Inaccuracies in medicine and medical technology are not only unpleasant and stressful, but they also put you at financial risk. It is therefore better not to leave anything to chance. Now you already know that tactile systems are not the safest way to determine surface roughness. But what then? Optical roughness measurement is the answer. Non-contact roughness measurement allows you to measure hard-to-reach areas on curved surfaces that are inaccessible to the probe. Materials such as plastics, which are also soft, flexible, pliable, or semi-transparent can be evaluated. Optical measurement technology offers you convenient working distances for high vertical measuring ranges, as well as a large measuring volume in X and Y directions with simultaneous measurability of Ra values in the low two-digit nanometer range.
Read here how roughness measurement on implants works with Bruker Alicona devices.
Optical roughness measurement is also particularly useful for determining wear. Even when using titanium, steel or polyethylene with an ultra-high molecular weight, medical technology objects are not immune to a certain amount of wear. This in turn can lead to implant loosening or local bone defects. To visualize this wear, Bruker Alicona's measuring systems work with the Advanced Focus-Variation Technology, which can detect the finest features of the surface finish. It can even make the traces of a tactile probe visible.
In medical technology you need surfaces with different roughness. Every medical device requires different types of friction and therefore the roughness also varies. And yet you are forced to present the surface finish in accordance with ISO standards (ISO 21920). The good news is: We can take this burden off your shoulders: Standard-compliant measurement has never been easier than with the MetMaX software. A measurement plan specifies exactly how the roughness measurement is to be carried out and which tolerances you accept. The standards are, of course, filed so that you can concentrate on the production of life-saving parts.
Want to bet that you have only taken one profile measurement to determine the surface finish so far? If not, then you are already well ahead of your competitors. If you have, no problem. Because the Bruker Alicona measuring systems are ideally equipped for profile measurement. But is that enough? Imagine a knee implant. First in profile. And then the entire surface. And now imagine how this implant is inserted in the patient - logically the entire implant, or have you ever heard of only the profile being implanted? That's why we advise: Measuring the areal surface roughness instead! It is much more meaningful, and Bruker Alicona's measurement technology also offers an ISO-standardized surface roughness measurement on the area – quick and easy to implement.
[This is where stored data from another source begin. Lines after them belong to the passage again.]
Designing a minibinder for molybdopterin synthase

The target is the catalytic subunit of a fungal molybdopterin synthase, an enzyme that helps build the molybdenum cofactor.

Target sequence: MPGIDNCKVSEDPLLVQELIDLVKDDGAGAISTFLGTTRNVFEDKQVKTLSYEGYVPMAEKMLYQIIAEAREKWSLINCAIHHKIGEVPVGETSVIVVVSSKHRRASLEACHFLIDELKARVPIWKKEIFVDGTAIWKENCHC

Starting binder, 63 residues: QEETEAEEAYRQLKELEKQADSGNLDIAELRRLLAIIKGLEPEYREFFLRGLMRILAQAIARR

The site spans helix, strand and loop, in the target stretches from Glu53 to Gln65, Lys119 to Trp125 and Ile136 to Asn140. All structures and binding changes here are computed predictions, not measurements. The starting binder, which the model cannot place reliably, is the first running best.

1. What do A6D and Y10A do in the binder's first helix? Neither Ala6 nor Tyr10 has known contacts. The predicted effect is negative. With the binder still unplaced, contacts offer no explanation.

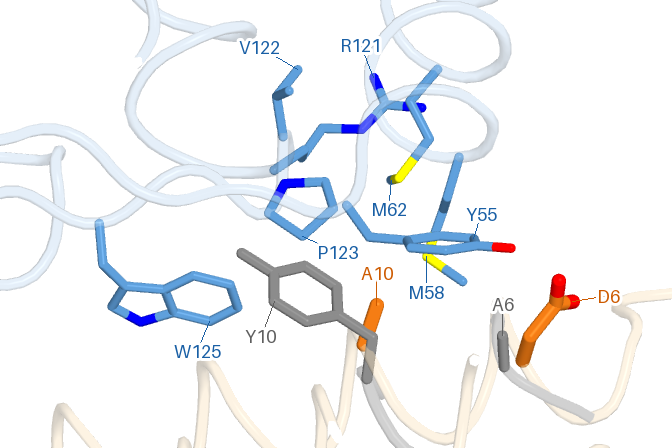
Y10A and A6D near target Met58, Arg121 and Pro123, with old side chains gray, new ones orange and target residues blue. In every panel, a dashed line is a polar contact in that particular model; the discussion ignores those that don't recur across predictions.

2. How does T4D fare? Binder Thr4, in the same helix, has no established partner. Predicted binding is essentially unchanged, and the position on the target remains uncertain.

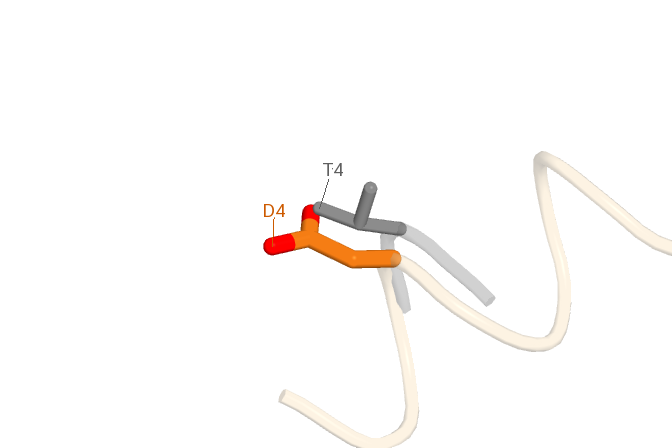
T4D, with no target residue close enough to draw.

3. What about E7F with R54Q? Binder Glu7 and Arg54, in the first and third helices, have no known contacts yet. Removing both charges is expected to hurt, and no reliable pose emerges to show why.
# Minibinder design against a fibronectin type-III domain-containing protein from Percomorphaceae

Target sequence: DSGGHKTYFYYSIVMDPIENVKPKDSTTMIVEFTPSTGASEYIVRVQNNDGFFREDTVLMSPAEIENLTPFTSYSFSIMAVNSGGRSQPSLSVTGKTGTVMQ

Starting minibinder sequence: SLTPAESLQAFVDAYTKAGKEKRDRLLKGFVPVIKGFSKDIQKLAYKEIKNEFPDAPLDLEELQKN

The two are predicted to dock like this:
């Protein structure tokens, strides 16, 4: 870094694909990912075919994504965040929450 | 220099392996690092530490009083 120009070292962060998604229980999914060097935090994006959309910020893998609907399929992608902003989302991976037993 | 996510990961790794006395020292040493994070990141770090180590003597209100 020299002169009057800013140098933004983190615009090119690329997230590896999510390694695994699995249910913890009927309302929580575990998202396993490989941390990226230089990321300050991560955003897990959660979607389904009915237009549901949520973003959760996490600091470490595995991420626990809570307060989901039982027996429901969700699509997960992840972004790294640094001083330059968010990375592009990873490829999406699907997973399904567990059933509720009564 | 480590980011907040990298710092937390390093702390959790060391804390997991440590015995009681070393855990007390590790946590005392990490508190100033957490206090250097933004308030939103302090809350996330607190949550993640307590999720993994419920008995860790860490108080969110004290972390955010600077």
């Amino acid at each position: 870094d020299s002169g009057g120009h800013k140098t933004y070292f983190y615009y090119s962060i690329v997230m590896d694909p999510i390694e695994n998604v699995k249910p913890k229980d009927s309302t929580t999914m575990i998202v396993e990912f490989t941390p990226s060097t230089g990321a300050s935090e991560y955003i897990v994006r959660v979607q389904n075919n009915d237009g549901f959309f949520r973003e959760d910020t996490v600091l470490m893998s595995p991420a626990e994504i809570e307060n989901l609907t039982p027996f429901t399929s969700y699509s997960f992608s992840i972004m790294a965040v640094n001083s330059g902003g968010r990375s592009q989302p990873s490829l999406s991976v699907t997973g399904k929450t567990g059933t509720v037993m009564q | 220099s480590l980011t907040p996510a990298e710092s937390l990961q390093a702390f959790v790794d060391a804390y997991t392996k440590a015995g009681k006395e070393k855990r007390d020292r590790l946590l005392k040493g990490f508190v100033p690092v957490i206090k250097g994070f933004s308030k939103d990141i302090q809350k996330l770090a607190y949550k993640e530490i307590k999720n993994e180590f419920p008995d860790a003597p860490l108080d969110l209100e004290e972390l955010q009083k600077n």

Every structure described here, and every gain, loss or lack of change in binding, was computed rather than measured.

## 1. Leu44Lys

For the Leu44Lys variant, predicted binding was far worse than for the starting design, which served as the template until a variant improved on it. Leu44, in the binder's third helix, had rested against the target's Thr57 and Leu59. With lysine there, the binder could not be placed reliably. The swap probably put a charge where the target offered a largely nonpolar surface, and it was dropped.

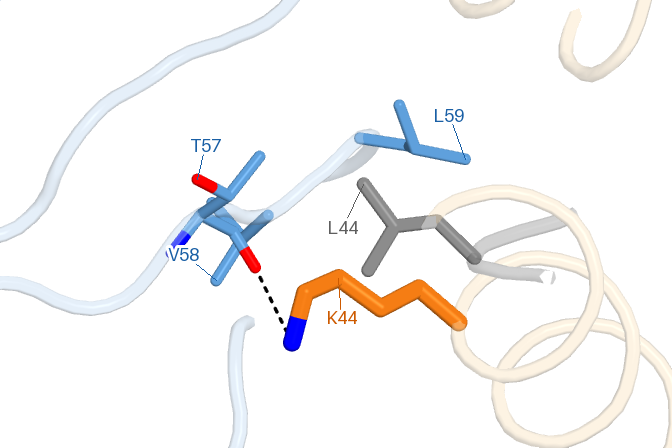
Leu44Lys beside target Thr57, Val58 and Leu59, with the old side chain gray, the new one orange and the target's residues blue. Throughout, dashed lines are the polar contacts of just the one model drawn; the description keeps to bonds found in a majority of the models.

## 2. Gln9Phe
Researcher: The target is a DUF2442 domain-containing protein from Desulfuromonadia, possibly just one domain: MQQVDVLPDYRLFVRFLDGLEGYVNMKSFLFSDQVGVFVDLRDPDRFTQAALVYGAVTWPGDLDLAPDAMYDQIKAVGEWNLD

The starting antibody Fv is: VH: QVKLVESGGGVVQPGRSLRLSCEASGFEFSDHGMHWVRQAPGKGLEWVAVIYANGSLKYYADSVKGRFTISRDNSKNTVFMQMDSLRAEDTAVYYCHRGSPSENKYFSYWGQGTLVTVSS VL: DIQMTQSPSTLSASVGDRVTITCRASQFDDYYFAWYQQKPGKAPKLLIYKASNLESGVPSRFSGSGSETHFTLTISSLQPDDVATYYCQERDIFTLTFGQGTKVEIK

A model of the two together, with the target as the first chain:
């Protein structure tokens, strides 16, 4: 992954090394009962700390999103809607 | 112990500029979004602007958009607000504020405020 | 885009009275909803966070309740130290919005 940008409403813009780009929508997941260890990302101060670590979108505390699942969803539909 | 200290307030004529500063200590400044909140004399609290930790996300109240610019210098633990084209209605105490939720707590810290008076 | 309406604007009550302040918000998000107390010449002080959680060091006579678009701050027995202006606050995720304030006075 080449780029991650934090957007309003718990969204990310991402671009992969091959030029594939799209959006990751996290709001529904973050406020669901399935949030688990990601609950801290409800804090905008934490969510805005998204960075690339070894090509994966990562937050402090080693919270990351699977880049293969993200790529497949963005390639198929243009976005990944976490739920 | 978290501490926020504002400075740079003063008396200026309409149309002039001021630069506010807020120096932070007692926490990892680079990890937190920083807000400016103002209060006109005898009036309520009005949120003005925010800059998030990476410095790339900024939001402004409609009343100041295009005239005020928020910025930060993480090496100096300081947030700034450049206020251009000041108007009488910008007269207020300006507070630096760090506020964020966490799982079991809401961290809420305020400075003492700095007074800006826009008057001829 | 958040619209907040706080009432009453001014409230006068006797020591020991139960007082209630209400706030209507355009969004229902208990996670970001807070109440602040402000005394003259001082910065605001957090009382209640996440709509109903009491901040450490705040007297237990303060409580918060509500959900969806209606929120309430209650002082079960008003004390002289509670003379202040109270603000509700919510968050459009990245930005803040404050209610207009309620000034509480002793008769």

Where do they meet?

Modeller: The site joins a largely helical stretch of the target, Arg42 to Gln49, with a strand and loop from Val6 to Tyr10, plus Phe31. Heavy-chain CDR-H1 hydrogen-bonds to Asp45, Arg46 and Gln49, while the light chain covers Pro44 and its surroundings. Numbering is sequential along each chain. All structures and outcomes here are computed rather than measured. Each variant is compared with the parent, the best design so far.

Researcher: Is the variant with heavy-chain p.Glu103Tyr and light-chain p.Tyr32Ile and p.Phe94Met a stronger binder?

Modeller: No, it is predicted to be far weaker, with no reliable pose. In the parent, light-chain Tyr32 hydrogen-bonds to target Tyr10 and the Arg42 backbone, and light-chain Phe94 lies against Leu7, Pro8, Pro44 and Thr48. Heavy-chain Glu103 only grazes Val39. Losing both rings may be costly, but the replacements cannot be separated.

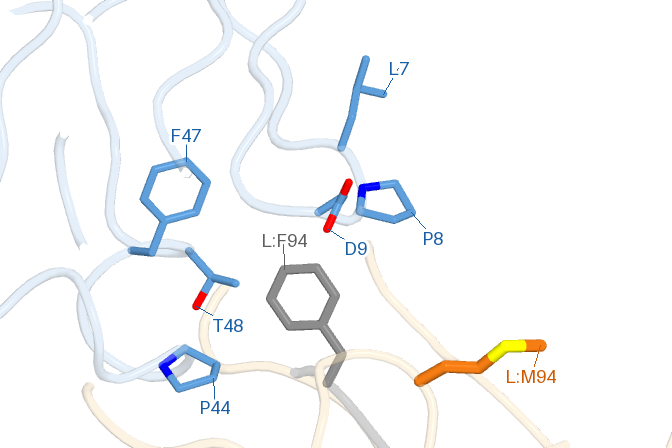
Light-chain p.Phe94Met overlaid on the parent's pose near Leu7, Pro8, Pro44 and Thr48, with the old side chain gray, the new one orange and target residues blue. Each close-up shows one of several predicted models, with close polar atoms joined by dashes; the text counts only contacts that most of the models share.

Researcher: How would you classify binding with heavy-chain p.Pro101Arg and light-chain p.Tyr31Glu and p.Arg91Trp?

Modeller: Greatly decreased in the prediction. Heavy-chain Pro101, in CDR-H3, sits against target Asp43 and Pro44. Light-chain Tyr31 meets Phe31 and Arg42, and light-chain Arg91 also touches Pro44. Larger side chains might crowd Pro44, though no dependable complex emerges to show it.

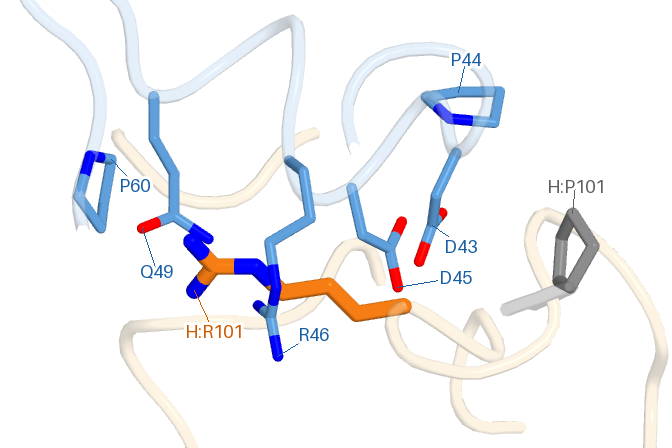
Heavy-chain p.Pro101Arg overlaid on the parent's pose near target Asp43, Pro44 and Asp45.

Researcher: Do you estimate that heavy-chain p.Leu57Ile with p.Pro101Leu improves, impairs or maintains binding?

You have now read a lot about quality assurance in medical technology using optical roughness measurement. But we have saved the best news for last: Bruker Alicona's measuring systems can do far more than just measure surface finish. In fact, you only need one system for all your measuring tasks. This is because the Focus-Variation measures shape, position and roughness in a single process. Our measuring systems can be applied to many products, including
We don't want to withhold one last point from you. You get perfect 3D data of your samples with the Bruker Alicona measuring devices. This gives you a much more meaningful picture than just seeing the roughness displayed two-dimensionally in curves. This is quality assurance that protects you from errors and serves as a seal of quality for your products.